When the markets have binary events like earnings, a CPI release, or a federal reserve meeting announcement we undoubtedly have a way we want to be positioned going into those events. If we think inflation is going to be hot on the next CPI report, we certainly wouldn’t want to set ourselves up to be long when the report is released. Trading stocks is a positioning game, understanding how one event might affect another and the trickle-down effects of a single event into the rest of the market.
If I thought a stock was going to get killed off bad earnings, I wouldn’t be long and trade a bullish options trade into earnings. No, I would be short and put myself in a position to make money off of my convictions and money off of the stock plummeting. So why don’t we trade our lives like the stock market and make sure that we are positioned correctly into big events?
As earnings of our favorite stock may be to our portfolio, an interview with our dream company is to our life. We want to be correctly situated going into the interview and know that each individual, independent event leading up to the interview will have an effect on it. Spending time study and reviewing behavioral based interview question is a much smarter “trade” to put on than going out with friends the night before the interview. We want to make sure our portfolio is positioned correctly going into a big event just like we should want to make sure our interview skills and resume are polished going into our dream job interview.
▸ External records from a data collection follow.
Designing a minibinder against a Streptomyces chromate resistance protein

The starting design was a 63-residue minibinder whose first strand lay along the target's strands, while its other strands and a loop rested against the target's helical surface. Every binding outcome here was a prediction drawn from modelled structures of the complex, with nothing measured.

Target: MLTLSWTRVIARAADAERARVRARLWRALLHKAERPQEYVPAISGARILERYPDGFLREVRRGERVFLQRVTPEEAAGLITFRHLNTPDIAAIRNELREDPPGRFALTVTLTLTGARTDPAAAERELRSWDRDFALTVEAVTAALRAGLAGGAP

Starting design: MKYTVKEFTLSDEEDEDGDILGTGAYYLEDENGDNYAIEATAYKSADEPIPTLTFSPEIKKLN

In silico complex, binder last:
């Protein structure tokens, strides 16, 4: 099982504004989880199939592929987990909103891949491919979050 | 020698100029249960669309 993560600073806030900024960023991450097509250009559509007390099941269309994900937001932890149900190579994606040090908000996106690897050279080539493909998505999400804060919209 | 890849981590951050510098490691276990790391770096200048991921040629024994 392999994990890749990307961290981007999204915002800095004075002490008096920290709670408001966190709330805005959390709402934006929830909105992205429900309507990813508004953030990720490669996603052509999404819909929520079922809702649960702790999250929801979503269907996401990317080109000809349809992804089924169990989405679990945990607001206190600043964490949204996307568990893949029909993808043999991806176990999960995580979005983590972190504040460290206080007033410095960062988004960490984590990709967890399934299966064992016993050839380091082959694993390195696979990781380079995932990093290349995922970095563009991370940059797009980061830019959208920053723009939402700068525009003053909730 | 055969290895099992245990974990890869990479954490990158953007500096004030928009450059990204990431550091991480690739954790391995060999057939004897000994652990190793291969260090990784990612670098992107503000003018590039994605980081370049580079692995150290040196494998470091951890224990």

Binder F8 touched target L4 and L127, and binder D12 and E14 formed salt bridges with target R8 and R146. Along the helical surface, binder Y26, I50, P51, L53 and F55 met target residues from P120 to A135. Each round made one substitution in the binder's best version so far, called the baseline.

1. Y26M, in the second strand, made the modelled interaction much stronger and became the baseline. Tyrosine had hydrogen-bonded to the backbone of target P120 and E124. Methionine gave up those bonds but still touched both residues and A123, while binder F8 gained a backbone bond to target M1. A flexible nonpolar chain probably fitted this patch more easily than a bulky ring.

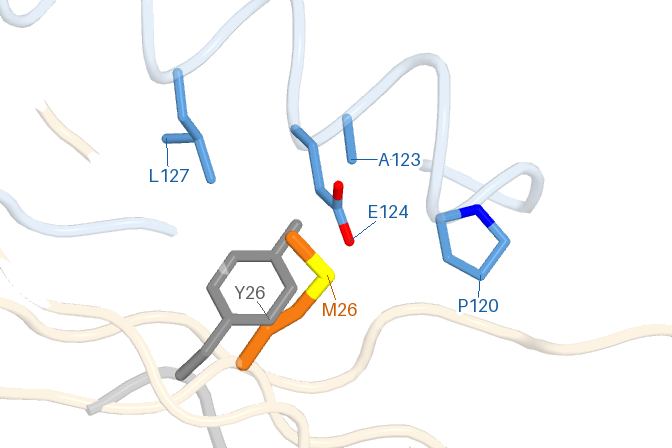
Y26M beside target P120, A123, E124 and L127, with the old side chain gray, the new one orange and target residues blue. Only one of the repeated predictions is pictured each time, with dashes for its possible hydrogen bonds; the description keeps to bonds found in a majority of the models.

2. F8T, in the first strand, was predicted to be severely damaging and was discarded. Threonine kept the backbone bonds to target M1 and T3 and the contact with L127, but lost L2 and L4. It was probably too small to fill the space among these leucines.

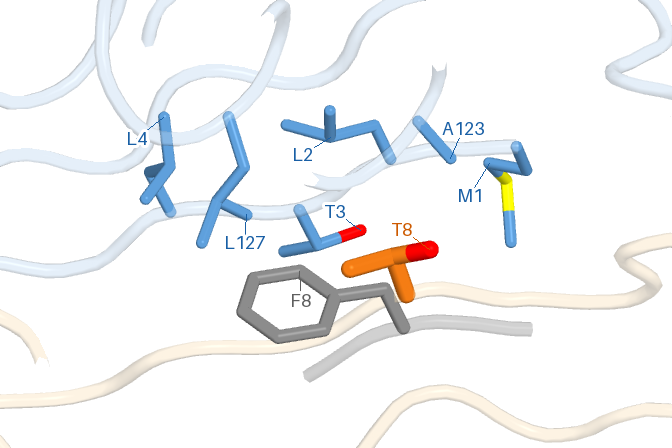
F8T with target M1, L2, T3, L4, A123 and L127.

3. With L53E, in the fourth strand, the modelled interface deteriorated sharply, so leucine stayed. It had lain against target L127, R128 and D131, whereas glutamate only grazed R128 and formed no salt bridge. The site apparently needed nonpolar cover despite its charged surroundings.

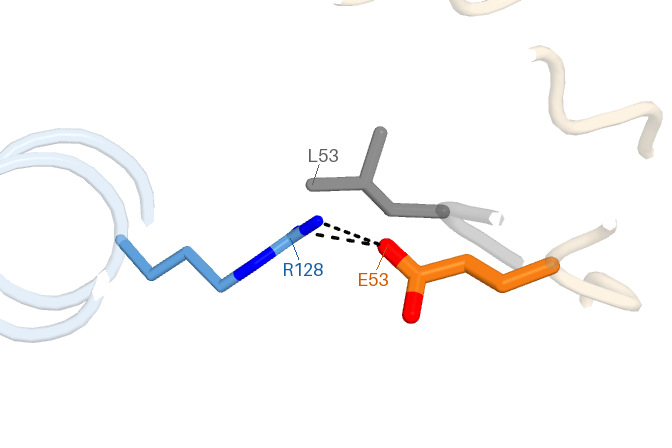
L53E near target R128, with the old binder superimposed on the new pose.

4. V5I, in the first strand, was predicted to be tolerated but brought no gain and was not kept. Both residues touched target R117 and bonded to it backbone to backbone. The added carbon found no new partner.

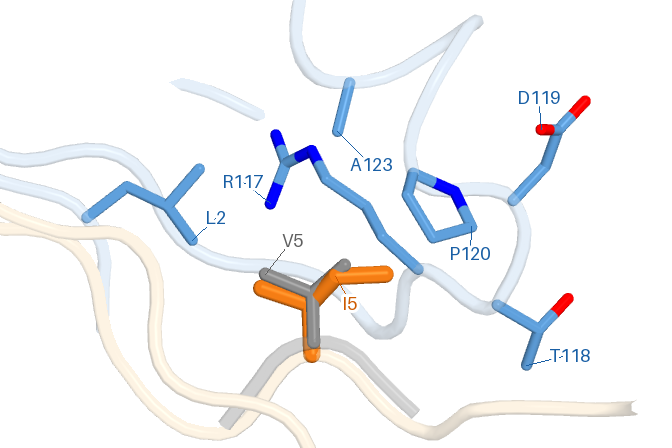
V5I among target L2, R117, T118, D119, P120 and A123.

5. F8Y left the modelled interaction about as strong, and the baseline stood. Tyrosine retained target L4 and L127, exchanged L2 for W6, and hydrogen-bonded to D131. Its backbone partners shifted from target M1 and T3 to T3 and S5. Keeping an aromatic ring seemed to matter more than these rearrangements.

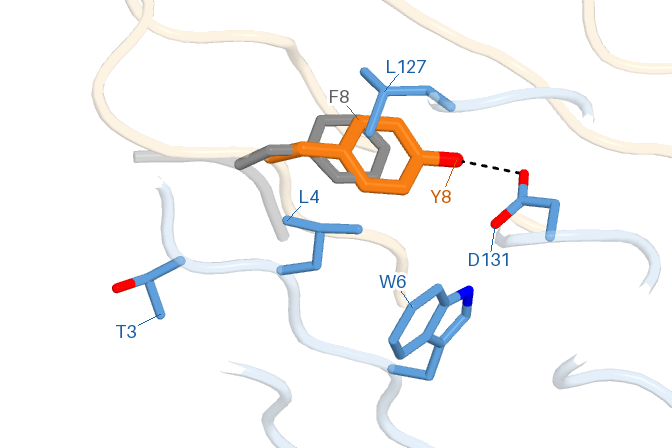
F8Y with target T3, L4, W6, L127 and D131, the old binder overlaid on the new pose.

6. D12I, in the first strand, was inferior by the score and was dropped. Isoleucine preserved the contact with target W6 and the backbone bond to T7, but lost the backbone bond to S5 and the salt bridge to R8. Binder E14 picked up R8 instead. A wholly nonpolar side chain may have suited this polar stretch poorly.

The actual interview to land the job is just like the putt to make par. However, how tough that putt may be is determined by every shot before it. Your shot off the tee is just as important as your shots on the green. Just like the preparation and positioning going into the interview is just as important as the actual interview. I would much rather have a 5-foot putt for par than a 27-foot putt for par but what ultimately determines how long that putt is, is everything that comes before. If you land in the woods, or don’t adequately prepare for the interview, there is a much greater chance you could be facing the 27-foot putt for par or an uphill battle to land the job.
Life is merely just a huge game of golf where each round is a year of our lives. A single shot could seem small in the moment but that single shot will create a domino effect that will play a large role in how that round of life may go. Score bad on one hole because of one bad shot or one bad play of the ball and that could sink your score for the round. Position yourself in such a way that allows for each shot to build on each other and when it is time to score that hole or round of life, the score you have will be considered a success because you realize it is all of game of positioning. Just remember when taking your shot and trying to figure out where you want to play or position the ball, it is much easier to shoot off of a fairway rather than out of a bunker.